2. For multiplication and division: The result has the same number of significant figures as the term with the least number of significant figures.
- Now we multiply \(11.1\) (3 significant figures) by \(10.0\) (3 significant figures). So the product should have 3 significant figures? Wait, but \(11.1\times10.0 = 111.0\). Wait, \(10.0\) is a measured value (assuming), so it has 3 significant figures. \(11.1\) has 3 significant figures. So the product should have 3 significant figures. But \(111.0\) has 4? Wait, no, maybe the \(10.0\) is considered as having 3 significant figures, and \(11.1\) has 3. So when we multiply, \(11.1\times10.0 = 111.0\), but we need to round to 3 significant figures? Wait, no, \(11.1\times10.0 = 111.0\), and since both factors have 3 significant figures, the result should have 3 significant figures. But \(111.0\) has 4? Wait, I think the confusion is between decimal places and significant figures. Let's re - express \(10.0\) as \(1.00\times10^{1}\) (3 significant figures) and \(11.1\) as \(1.11\times10^{1}\) (3 significant figures). Multiplying them: \((1.11\times10^{1})\times(1.00\times10^{1})=1.11\times1.00\times10^{2}=1.11\times10^{2}\), which is \(111\) (3 significant figures). Ah, here we go. So the final answer, when expressed in proper significant figure notation, is \(1.11\times10^{2}\), which has 3 significant figures.

Calculation:

1. First, add the numbers inside the parentheses:
- \(2.5+8.6 = 11.1\)
2. Then, multiply the result by \(10.0\):
- \(11.1\times10.0=111.0\). But when considering significant figures, we look at the rules for addition and then multiplication. After addition, we have \(11.1\) (3 significant figures), and when multiplying by \(10.0\) (3 significant figures), the result should have 3 significant figures. So we can write the result as \(1.11\times 10^{2}\) (or \(111\) when considering significant figures, as the trailing zero in \(111.0\) is not significant in terms of the significant figure count from the multiplication rule here? Wait, no, the key is that after addition, we have a number with 3 significant figures, and the multiplier also has 3 significant figures, so the product has 3 significant figures.

Explanation:

First, for the addition \(2.5 + 8.6\), since both numbers have one decimal place, the sum \(11.1\) is reported with one decimal place and has 3 significant figures. Then, when multiplying \(11.1\) (3 significant figures) by \(10.0\) (3 significant figures), the result of a multiplication operation is reported with the same number of significant figures as the factor with the least number of significant figures. Since both factors have 3 significant figures, the final answer has 3 significant figures.

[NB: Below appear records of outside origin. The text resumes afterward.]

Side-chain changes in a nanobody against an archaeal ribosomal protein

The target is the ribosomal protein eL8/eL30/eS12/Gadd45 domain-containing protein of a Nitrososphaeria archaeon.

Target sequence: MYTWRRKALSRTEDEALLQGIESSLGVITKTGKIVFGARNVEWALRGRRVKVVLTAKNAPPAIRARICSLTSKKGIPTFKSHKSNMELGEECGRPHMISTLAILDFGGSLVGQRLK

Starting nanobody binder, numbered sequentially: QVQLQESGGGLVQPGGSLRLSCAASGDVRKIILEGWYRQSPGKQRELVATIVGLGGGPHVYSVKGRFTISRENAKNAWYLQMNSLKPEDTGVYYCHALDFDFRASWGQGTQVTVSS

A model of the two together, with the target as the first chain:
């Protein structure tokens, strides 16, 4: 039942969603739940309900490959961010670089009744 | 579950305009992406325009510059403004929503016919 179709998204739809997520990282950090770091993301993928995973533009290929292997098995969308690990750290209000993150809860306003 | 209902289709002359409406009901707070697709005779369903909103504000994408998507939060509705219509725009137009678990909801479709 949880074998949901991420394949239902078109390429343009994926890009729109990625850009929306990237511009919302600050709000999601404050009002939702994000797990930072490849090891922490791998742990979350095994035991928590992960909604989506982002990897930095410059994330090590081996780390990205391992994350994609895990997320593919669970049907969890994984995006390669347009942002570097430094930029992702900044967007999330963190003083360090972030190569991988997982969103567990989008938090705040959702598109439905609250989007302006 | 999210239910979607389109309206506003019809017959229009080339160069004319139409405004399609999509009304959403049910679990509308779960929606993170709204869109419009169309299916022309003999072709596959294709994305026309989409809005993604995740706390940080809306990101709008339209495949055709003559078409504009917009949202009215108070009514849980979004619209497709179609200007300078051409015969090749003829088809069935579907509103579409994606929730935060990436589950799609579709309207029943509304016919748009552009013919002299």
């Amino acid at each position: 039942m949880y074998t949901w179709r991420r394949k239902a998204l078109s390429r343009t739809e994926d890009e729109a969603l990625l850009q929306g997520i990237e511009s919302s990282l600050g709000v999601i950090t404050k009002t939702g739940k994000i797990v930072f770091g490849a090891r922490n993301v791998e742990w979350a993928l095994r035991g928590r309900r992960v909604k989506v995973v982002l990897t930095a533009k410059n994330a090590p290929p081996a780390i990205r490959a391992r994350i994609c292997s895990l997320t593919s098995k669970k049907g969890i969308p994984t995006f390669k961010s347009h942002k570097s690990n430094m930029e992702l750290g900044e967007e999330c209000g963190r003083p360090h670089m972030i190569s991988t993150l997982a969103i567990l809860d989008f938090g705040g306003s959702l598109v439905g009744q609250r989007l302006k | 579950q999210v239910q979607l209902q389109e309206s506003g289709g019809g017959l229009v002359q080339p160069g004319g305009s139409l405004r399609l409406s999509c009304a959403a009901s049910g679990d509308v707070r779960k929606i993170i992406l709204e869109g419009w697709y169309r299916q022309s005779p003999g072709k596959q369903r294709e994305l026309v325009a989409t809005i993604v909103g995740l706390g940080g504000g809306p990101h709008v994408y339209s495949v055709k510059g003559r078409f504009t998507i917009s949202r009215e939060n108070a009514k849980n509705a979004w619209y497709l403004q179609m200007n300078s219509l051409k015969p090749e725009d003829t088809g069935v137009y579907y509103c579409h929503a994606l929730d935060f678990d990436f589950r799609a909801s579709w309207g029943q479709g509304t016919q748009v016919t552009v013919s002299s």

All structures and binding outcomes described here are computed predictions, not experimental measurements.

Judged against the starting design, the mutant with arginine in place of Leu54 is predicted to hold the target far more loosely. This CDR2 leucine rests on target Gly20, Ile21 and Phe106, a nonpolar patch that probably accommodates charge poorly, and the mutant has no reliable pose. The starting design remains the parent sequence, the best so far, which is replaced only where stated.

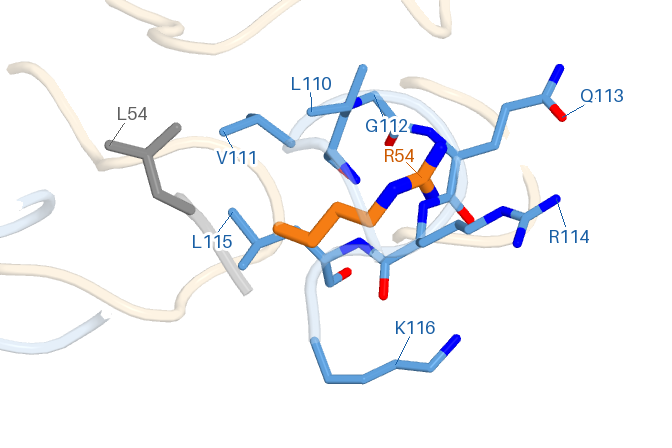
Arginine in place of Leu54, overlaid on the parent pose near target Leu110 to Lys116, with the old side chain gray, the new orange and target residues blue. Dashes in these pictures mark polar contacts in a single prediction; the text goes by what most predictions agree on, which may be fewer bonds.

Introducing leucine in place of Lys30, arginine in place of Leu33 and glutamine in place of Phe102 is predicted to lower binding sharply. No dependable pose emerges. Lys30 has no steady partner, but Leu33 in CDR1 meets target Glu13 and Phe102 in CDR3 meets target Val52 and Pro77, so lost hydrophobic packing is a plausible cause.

First, for the addition \(2.5 + 8.6\), since both numbers have one decimal place, the sum \(11.1\) is reported with one decimal place and has 3 significant figures. Then, when multiplying \(11.1\) (3 significant figures) by \(10.0\) (3 significant figures), the result of a multiplication operation is reported with the same number of significant figures as the factor with the least number of significant figures. Since both factors have 3 significant figures, the final answer has 3 significant figures.

Answer:

The final answer has 3 significant figures.